[Information — start]

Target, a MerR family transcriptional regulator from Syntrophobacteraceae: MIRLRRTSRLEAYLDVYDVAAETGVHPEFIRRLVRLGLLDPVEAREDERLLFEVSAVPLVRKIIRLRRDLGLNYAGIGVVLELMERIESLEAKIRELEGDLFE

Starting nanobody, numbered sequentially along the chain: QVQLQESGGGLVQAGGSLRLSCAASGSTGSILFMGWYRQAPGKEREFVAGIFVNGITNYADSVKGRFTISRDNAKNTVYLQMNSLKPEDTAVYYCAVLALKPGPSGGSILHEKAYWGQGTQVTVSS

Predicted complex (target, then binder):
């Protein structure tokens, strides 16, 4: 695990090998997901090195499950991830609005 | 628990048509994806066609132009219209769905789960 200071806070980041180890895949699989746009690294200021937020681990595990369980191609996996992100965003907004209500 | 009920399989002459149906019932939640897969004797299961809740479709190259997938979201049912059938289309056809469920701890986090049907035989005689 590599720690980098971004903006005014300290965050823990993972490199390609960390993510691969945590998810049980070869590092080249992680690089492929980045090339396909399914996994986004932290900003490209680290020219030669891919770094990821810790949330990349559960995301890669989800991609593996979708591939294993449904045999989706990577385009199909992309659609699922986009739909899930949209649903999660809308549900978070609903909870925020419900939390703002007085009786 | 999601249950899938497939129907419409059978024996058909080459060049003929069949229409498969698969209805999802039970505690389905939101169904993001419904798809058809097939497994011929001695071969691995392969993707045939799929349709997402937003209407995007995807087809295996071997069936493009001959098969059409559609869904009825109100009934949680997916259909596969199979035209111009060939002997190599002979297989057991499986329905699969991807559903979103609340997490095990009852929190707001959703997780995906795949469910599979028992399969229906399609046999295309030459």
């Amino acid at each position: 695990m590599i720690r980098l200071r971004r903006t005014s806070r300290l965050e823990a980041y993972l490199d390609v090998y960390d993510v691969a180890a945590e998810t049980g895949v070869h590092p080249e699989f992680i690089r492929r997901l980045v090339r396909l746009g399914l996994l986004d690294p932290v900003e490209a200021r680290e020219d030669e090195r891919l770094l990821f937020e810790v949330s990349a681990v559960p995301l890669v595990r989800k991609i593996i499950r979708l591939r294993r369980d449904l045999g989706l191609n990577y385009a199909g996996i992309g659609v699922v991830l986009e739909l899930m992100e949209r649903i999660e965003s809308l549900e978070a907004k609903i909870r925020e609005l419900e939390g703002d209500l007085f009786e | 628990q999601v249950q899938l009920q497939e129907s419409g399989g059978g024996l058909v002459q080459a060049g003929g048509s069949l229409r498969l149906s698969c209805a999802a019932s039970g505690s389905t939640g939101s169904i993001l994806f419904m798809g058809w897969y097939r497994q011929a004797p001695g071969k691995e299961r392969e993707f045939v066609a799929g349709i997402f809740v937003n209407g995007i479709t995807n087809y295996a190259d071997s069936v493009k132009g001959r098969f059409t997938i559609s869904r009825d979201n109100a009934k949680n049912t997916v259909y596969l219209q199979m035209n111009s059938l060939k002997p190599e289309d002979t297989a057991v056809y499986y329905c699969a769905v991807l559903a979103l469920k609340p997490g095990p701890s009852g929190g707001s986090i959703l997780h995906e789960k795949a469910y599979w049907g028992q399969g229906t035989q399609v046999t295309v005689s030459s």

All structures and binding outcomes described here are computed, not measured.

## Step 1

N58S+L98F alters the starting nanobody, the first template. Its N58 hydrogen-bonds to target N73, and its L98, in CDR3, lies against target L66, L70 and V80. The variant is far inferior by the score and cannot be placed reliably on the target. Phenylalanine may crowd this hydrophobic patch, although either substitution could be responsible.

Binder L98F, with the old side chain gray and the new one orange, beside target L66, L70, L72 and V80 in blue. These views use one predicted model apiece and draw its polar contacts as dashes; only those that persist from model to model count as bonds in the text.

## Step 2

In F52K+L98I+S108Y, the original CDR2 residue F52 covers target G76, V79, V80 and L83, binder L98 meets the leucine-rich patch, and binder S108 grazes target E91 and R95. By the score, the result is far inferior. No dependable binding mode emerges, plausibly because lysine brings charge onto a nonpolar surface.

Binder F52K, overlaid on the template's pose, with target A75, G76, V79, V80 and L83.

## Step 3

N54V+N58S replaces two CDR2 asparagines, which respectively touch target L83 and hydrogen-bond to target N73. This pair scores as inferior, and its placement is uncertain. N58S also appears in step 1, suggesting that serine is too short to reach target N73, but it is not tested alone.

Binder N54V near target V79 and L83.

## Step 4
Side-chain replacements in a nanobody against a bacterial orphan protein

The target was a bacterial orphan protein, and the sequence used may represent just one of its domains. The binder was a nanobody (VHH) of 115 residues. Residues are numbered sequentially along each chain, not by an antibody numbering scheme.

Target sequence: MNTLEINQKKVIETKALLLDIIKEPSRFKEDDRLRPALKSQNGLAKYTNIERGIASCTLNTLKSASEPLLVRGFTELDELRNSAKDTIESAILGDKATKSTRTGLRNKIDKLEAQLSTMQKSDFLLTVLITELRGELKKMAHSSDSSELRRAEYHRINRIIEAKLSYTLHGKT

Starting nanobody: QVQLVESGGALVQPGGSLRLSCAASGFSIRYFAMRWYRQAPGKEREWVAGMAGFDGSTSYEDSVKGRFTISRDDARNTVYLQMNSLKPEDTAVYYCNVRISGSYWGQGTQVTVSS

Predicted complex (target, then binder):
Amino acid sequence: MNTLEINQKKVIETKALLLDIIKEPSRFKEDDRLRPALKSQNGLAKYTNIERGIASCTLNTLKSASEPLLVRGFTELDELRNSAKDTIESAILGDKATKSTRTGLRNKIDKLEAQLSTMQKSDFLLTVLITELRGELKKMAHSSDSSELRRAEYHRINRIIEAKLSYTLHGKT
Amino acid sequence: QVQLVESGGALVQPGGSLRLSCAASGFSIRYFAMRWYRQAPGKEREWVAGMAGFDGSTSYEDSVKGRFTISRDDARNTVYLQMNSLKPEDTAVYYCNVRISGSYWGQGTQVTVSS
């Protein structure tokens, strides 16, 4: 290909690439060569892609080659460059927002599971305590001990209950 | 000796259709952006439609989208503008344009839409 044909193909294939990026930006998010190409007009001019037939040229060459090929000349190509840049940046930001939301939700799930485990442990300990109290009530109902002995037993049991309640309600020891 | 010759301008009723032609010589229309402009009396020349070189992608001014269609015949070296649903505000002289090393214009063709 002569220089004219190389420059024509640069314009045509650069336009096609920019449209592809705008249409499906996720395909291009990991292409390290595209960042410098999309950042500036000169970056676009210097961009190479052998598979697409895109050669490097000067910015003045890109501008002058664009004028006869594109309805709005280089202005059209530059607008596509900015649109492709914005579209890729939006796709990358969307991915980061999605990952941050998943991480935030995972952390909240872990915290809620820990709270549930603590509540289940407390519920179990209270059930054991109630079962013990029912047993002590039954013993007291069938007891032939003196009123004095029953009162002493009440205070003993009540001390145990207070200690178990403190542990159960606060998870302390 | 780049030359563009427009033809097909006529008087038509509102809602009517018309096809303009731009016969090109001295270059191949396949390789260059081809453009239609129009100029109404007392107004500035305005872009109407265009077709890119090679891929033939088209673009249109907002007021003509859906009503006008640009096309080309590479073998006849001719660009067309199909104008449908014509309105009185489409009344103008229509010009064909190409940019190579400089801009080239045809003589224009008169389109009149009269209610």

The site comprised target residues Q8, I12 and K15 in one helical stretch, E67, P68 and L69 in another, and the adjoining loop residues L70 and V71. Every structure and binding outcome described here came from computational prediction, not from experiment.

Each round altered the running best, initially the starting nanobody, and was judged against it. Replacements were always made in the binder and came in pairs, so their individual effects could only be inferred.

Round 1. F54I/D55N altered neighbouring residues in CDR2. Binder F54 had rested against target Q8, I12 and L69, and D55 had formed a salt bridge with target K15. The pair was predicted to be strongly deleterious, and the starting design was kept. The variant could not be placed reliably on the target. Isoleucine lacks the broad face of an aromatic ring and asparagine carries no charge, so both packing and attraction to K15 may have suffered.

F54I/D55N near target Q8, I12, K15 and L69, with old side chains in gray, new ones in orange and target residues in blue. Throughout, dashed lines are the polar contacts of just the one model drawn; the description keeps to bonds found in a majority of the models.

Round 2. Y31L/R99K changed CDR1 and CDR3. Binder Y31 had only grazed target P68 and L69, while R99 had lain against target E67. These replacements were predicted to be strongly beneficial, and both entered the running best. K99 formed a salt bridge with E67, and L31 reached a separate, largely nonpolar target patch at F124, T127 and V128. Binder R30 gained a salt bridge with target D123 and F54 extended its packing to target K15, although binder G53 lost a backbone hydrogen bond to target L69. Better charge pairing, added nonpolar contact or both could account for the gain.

[Information — finish]

## Problem statement
From the data above, give the number of lines that hold "just", without anything else.

## Output for this task
2